My earnest answer that i had to go with is "only go to the gym in the afternoon, shower when i get home so i don't have to haul crap". Anything else was too much work and caused me to lose too much sleep.

I highly suggest removing like half the toweling if not basically all and just diffusing though. You'll be able to go from wet to dry, barely even slightly damp hair in 30~ min or less. I go straight from devacurl to the diffuser with dripping wet hair, only squishing out some water. I still wouldn't want to do it at the gym though.

I really think morning gym-ing just isn't the answer here, or at least it was almost instantly a no-go for me
posted by emptythought at 9:32 AM on March 25, 2019

I just went to work with wet hair but wet-hair judgement doesn't really bother me. It does take my hair a good two hours to be really dry and if I need it to be so early in the morning I have woken up very early so I can wait around.
posted by dame at 3:09 PM on March 25, 2019

For me, the answer to this question is to chemically straighten my hair or have hair short enough that I can blow dry it and flat iron it into submission in ten minutes or so. If it's short enough, damage is not as much as a problem because it gets trimmed off much more quickly.

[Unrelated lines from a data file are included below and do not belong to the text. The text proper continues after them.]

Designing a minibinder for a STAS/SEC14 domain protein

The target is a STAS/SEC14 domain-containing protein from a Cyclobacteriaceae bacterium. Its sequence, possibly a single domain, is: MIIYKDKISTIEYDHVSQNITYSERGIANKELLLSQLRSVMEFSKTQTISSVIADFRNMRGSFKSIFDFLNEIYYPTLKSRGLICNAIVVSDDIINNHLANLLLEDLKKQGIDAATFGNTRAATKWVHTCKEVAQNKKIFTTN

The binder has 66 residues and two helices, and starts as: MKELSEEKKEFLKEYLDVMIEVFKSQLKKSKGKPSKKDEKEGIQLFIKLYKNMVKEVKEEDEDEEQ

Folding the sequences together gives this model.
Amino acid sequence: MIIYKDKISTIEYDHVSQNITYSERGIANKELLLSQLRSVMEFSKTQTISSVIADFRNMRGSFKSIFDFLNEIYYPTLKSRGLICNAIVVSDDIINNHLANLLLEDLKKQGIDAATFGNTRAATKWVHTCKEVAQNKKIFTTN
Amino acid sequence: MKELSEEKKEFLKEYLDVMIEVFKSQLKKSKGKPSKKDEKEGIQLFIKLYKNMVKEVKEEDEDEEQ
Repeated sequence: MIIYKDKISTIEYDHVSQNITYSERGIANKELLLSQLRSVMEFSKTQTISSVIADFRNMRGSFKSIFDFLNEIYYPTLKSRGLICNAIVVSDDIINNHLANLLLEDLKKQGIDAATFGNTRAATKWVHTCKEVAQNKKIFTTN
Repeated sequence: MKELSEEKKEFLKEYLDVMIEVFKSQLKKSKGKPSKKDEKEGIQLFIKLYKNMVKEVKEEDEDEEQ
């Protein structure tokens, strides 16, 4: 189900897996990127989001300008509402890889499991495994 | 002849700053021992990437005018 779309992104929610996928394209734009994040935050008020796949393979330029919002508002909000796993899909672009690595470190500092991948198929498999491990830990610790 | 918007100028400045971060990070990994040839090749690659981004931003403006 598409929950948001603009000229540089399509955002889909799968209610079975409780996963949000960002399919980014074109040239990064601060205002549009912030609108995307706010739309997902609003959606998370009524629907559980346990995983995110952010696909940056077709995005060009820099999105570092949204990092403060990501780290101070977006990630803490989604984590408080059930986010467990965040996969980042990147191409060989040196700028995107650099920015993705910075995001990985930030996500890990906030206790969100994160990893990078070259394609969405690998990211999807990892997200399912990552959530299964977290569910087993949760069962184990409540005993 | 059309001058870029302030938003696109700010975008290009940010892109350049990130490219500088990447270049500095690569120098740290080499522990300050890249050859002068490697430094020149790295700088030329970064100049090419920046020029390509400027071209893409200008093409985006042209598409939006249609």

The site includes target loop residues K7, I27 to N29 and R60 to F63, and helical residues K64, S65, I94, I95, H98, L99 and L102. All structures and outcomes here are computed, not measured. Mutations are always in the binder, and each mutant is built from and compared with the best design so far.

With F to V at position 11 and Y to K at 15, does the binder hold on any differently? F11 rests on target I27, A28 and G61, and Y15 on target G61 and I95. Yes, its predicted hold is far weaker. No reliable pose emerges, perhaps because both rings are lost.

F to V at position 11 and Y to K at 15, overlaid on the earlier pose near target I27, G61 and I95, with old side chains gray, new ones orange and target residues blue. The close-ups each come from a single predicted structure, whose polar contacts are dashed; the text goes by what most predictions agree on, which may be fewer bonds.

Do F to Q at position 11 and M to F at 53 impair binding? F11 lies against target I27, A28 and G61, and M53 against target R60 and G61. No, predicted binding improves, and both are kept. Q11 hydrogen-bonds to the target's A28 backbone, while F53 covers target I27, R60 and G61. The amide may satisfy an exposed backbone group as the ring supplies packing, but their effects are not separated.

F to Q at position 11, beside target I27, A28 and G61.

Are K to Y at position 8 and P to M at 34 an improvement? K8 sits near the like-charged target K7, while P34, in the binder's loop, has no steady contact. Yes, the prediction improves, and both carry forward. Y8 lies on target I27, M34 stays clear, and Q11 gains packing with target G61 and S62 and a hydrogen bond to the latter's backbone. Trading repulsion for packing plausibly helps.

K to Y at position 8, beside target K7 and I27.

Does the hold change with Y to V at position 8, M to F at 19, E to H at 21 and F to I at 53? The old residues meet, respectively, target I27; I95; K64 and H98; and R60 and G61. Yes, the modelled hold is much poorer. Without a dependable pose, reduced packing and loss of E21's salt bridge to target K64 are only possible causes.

I straighten my hair (when it's longer) with a keratin straightening product that lasts a few months. I don't do this in a salon because I don't think it's safe for someone to be so repeatedly exposed to those fumes / chemicals. When I do it myself I do it outside so that ventilation is a non-issue. I accepted when I did this that it might turn out horribly and I'd have to have a pixie cut, but it worked well for me.

Curly hair or what I think of as "fancy lady hair" (straight hair that has been carefully styled) are too high maintenance for me to manage and still look (what I consider to be) sufficiently presentable. For times when I'm strapped for free time or under a lot of stress, it's so nice to be able to let my hair air dry straight and not have to worry about it at all.

Just my two cents, in case either of the above are possibilities.

[Context: I am a white woman whose hair is the texture of Albert Einstein's.]
posted by ZeroDivides at 4:43 PM on March 25, 2019

Can you just dry your hair the way you did when it was straight and put it up (bun, braid, twist, whatever)? You'll still be able to wear your hair down and curly on days you have enough time to let it air dry.
posted by insectosaurus at 6:13 PM on March 25, 2019

Super-late, but wanted to add: this collapsible diffuser works well and would be a space-saver in your gym bag. I scrunch product through wet shower hair, then gently scrunch with thick microfiber to blot out a lot of moisture; drying (technique - but I use the cool setting, on high) takes less than ten minutes.